● **Exercise goal**: Some lines in the records below may hold the word "predicted"; give the number of those lines and nothing else.
......
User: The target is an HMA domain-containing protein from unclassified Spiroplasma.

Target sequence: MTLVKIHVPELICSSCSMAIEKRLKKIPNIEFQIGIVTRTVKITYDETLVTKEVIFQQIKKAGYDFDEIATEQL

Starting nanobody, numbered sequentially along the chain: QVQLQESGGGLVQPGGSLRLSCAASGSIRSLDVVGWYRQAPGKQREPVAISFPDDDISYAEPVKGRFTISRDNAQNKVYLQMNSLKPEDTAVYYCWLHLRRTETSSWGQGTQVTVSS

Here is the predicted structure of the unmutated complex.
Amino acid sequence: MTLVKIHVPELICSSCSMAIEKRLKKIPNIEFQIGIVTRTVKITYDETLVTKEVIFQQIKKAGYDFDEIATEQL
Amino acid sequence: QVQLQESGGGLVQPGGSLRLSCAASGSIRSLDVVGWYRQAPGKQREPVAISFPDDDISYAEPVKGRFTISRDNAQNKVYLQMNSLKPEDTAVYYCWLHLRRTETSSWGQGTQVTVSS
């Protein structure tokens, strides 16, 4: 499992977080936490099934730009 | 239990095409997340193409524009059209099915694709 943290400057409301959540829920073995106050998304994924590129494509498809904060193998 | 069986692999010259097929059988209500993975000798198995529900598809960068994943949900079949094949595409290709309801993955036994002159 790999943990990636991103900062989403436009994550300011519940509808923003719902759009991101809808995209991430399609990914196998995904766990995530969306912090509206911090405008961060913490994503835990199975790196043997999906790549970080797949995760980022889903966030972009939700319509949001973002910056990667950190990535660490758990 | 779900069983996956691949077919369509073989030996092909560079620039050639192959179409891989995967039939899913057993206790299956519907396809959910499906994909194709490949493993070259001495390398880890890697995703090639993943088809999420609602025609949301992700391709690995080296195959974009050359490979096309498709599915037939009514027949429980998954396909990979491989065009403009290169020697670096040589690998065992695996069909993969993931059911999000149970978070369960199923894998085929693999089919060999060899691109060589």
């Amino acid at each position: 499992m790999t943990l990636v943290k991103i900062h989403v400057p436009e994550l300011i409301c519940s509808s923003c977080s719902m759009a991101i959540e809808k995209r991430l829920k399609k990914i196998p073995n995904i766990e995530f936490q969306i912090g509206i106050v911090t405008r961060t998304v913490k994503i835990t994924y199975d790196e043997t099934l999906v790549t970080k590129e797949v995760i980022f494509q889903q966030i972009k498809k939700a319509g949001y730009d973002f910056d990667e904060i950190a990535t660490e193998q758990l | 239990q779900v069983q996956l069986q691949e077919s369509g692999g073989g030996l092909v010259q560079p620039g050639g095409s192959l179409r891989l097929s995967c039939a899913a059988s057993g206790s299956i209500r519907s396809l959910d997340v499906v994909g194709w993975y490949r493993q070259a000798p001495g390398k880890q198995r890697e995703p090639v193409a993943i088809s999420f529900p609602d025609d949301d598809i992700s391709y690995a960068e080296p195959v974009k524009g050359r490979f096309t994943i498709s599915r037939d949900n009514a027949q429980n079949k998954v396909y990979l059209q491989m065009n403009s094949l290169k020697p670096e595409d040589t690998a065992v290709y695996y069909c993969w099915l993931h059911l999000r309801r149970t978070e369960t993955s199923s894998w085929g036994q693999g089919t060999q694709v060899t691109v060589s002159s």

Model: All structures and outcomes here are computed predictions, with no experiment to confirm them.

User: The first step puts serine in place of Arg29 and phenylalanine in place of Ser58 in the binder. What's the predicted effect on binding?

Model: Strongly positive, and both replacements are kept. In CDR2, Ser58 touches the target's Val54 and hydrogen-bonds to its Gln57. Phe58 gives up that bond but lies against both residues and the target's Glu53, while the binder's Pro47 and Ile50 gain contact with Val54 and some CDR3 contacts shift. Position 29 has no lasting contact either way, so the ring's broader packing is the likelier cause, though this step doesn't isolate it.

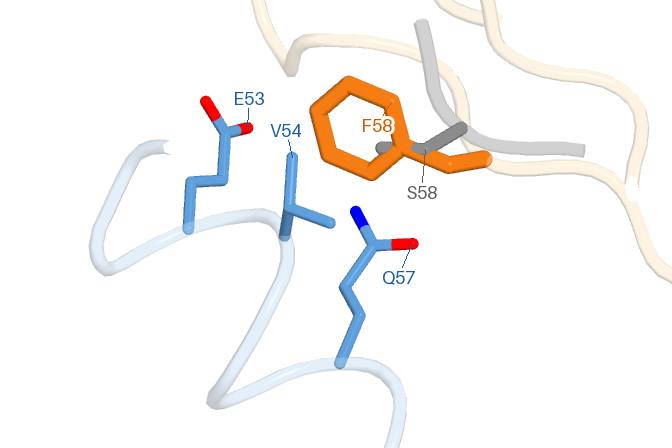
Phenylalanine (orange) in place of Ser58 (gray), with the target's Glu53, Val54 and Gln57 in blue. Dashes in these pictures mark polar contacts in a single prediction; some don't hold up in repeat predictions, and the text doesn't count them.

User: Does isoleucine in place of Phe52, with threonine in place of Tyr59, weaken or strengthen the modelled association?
......
● **Result of this exercise**: 2